Com empatia, analista e analisando são responsáveis pelos laços construídos, e pela possibilidade preciosa de se trabalhar, em comunhão, sobre estruturas mentais cada vez mais primitivas.
Apreendemos o dizer de Freud (1923/2012, p. 53), em “O eu e o id”, de que o ódio é o precursor do amor. Internalizamos a sugestão de Klein (1957/1975) segundo a qual a inveja trabalhada analiticamente é a precursora da gratidão.
Consideração é estar no mesmo plano, na mesma região espacial de um astro, ou de uma estrela. Esta é a origem etimológica da palavra “consideração”: fazer parte do mesmo espaço sideral.
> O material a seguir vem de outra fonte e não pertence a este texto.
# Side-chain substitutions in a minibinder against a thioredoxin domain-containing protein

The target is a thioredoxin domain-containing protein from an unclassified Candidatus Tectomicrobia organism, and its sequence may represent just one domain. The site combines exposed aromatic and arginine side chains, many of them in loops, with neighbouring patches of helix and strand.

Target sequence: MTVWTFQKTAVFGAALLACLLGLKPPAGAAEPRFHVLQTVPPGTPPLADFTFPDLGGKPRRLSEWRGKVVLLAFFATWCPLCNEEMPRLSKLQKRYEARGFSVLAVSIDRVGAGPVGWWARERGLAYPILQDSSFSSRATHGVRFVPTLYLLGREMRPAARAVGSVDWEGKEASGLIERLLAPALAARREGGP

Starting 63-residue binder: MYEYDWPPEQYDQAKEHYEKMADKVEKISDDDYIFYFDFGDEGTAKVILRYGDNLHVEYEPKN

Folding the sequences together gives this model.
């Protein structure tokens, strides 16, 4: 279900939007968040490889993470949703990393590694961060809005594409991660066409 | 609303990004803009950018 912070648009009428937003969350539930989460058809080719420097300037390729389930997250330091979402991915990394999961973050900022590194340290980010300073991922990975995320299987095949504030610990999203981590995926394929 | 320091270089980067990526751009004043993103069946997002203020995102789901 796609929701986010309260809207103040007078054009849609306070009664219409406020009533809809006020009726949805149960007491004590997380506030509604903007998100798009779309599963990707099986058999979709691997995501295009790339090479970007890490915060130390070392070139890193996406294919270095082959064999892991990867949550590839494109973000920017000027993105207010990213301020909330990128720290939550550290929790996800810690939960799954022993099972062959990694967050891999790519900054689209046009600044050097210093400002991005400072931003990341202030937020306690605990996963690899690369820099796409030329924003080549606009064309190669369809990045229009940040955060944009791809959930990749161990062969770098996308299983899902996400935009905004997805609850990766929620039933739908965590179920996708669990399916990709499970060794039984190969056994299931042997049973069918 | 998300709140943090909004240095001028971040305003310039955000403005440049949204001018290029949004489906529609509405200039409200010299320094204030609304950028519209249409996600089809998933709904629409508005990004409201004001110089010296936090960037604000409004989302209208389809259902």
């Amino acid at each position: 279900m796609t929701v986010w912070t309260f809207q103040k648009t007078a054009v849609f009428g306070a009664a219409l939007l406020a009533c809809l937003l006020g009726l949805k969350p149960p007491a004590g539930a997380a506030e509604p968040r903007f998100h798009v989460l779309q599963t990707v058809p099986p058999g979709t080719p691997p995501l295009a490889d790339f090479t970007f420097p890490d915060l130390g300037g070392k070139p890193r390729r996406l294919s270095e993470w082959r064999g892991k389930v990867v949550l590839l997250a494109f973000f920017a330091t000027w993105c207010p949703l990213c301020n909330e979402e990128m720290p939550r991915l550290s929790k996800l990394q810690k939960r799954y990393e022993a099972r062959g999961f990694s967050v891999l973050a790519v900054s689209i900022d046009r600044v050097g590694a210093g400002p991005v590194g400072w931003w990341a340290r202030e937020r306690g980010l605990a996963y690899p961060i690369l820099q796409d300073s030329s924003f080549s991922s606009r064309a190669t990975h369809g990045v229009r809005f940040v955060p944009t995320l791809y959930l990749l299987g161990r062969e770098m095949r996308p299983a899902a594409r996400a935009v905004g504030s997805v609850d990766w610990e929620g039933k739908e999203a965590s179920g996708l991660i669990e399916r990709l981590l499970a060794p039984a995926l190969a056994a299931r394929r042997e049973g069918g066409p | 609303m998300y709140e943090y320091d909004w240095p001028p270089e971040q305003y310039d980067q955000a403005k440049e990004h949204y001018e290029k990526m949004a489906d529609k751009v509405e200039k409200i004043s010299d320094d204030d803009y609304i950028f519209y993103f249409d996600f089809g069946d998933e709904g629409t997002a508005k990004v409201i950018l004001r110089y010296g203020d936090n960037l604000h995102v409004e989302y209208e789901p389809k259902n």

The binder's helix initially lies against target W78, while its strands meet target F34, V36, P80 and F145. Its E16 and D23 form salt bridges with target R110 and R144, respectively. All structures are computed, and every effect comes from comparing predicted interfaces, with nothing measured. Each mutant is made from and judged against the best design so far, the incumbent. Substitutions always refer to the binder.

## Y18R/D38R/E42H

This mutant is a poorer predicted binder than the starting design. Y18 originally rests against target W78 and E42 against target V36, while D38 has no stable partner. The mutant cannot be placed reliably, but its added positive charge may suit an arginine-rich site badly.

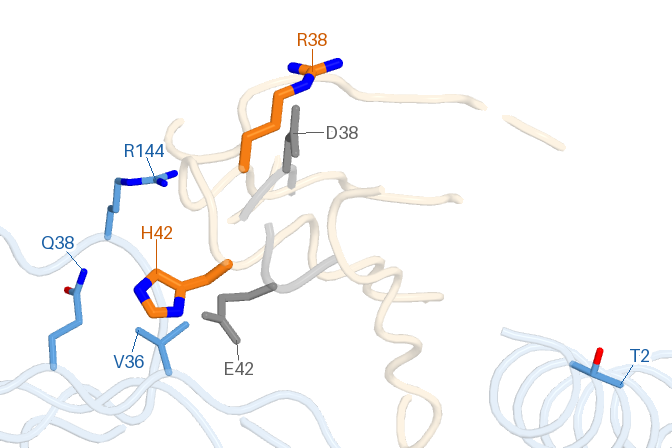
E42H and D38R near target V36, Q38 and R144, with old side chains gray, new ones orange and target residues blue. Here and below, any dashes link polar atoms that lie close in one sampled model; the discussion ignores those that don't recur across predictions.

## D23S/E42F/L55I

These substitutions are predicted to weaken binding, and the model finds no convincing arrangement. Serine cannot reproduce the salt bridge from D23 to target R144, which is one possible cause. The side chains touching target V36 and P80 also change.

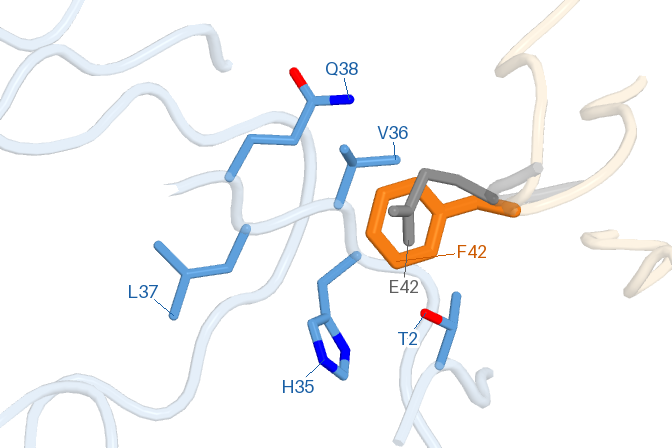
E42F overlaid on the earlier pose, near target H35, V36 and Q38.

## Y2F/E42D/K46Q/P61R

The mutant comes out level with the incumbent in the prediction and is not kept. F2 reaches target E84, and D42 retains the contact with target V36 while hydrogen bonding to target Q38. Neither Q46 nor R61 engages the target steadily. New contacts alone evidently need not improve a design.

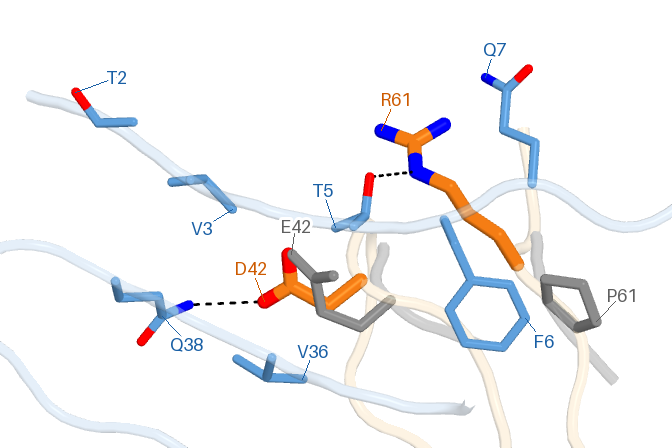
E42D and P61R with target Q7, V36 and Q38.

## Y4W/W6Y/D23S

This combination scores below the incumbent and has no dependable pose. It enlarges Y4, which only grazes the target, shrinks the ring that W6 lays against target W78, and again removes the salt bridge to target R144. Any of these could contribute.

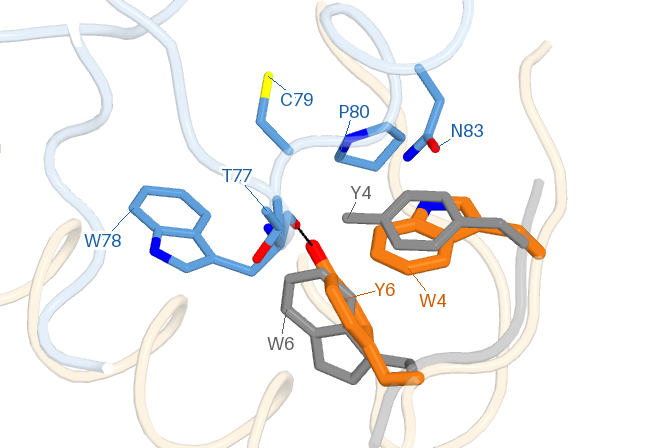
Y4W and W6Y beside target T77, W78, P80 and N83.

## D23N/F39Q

Considerar inicia-se com base em uma experiência, viva e humilde, de não saber quem é o outro, de não ter planos pré-determinados em relação ao outro, mas ir conhecendo-o a partir do “nonada”, do silêncio necessário e suportado para que o desconhecido possa emergir, única condição de se aproximar, e conhecer aquele que é diferente de mim.
Respeita-se o outro quando se desenvolve consideração.
“Compaixão é fortaleza”, diz Renato Russo (1989), em “Há tempos”. E confirma, em seguida, dizendo que “lá em casa tem um poço, mas a água é muito limpa”.
Compaixão é produto de água que viajou muito, que desistiu de esperar a vida emergida apenas de águas limpas.
Compaixão é produto das ressacas de um mar lunático, das águas que são sujas porque se movimentam. Compaixão nada tem a ver com remanso.
Empatia, Consideração e Compaixão desembocam na possibilidade da Gratidão. A dedicatória de Grotstein (2007/2010) para o seu analista, em seu livro Um facho de imensa escuridão, diz de forma incisiva: “A Wilfred Bion, minha gratidão por Me permitir reencontrar-me comigo mesmo - e por encorajar-me a brincar com as suas ideias, bem como com as minhas próprias”.
Para finalizar
Este texto pretende ser um testemunho de fé e amor no método psicanalítico.
É preciso estar presente no que se diz e no que se faz para ser reconhecido, de verdade.
A integração é possível quando se podem criar laços. O eu sendo em mim e o eu sendo no mundo são os nossos desafios.
Os pontos cardeais mencionados podem ser decisivos na construção dessa caminhada e na possibilidade de haver uma tessitura sintônica com a nossa voz.
Da integração viva de nossas diferenças, surgem homens e mulheres vitalizados e vitalizadores, artífices de uma psicanálise possível e fértil, porque viva.